Data to process »
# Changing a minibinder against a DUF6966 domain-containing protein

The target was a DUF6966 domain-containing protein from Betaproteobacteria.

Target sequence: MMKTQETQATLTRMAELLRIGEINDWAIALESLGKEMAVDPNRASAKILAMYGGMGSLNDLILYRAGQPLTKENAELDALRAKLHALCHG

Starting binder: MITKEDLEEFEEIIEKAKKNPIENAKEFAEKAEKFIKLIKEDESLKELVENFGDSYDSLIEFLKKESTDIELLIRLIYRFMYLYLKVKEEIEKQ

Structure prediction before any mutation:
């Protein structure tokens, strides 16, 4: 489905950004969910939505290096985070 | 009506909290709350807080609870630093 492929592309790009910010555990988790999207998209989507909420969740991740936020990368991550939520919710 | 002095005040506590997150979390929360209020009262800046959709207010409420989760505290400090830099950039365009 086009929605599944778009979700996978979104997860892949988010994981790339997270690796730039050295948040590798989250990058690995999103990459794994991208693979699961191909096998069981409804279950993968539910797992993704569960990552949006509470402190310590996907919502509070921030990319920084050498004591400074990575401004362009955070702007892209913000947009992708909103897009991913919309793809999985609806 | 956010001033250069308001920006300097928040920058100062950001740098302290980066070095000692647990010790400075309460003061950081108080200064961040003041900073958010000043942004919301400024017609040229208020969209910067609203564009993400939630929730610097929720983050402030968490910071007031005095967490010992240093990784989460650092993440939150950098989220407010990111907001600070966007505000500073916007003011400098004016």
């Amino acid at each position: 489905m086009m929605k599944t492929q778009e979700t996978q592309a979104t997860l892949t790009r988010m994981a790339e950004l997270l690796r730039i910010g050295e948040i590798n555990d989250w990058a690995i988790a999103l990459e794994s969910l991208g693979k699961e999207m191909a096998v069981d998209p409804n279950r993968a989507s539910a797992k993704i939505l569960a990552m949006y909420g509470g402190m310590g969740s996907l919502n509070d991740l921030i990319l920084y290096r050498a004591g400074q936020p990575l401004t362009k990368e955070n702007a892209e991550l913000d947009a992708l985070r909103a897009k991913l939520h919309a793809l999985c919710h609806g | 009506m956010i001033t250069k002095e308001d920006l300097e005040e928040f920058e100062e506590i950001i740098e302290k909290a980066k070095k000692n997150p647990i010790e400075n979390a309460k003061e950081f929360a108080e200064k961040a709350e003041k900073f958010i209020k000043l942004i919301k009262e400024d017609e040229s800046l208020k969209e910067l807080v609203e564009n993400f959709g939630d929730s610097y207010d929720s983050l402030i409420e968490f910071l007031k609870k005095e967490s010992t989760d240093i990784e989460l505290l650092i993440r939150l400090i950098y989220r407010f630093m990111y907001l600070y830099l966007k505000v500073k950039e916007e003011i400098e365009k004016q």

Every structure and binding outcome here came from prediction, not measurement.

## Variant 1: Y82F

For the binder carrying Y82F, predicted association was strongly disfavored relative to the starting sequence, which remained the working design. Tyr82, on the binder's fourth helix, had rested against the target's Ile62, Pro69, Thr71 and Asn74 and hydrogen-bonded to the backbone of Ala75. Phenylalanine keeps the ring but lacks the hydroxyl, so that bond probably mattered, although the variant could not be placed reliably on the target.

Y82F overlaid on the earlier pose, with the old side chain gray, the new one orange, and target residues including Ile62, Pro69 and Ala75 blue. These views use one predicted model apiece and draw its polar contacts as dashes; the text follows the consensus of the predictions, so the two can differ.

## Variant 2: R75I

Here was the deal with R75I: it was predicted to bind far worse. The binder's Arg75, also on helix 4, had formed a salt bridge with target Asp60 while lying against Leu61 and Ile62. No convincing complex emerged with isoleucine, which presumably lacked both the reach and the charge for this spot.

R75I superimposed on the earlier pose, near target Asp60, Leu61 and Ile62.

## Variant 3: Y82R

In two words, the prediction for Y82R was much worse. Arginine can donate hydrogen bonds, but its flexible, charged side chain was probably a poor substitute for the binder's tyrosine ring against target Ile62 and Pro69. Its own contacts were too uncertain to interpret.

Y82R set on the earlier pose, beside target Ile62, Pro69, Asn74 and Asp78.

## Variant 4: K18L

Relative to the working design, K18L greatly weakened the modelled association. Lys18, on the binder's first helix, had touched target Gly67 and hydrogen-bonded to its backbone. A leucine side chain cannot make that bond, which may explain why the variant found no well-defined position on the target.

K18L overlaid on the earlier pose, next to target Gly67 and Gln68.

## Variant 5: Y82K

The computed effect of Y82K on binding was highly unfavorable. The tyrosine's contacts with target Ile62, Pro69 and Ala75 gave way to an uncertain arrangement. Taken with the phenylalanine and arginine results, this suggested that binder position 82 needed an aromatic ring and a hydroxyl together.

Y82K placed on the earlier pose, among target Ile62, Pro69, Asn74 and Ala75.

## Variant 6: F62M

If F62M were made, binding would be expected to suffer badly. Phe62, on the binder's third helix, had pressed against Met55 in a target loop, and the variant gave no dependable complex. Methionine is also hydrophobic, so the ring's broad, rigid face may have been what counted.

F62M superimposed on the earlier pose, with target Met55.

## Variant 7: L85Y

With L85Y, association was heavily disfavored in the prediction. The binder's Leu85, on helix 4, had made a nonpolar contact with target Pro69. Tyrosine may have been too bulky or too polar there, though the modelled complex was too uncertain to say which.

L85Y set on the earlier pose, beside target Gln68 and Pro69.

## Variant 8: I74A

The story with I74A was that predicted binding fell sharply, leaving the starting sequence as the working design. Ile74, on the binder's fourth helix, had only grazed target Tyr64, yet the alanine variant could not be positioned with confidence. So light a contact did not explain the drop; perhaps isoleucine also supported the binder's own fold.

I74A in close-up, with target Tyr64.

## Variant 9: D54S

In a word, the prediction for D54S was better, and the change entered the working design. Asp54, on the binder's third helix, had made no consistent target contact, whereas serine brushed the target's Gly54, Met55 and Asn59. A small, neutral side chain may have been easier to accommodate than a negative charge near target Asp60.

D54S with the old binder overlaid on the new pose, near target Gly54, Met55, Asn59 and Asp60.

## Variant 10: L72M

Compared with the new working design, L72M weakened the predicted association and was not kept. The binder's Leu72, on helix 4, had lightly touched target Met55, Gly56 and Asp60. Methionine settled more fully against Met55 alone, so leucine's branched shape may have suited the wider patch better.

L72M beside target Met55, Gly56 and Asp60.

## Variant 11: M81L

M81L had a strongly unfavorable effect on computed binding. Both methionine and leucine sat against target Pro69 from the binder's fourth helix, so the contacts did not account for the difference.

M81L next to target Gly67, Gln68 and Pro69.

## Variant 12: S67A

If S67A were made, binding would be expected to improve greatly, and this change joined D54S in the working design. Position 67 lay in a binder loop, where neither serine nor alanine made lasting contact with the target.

What the exercise asks »
Identify every line above with the string "third" in it. Copy those lines.

Answer area »
If F62M were made, binding would be expected to suffer badly. Phe62, on the binder's third helix, had pressed against Met55 in a target loop, and the variant gave no dependable complex. Methionine is also hydrophobic, so the ring's broad, rigid face may have been what counted.
In a word, the prediction for D54S was better, and the change entered the working design. Asp54, on the binder's third helix, had made no consistent target contact, whereas serine brushed the target's Gly54, Met55 and Asn59. A small, neutral side chain may have been easier to accommodate than a negative charge near target Asp60.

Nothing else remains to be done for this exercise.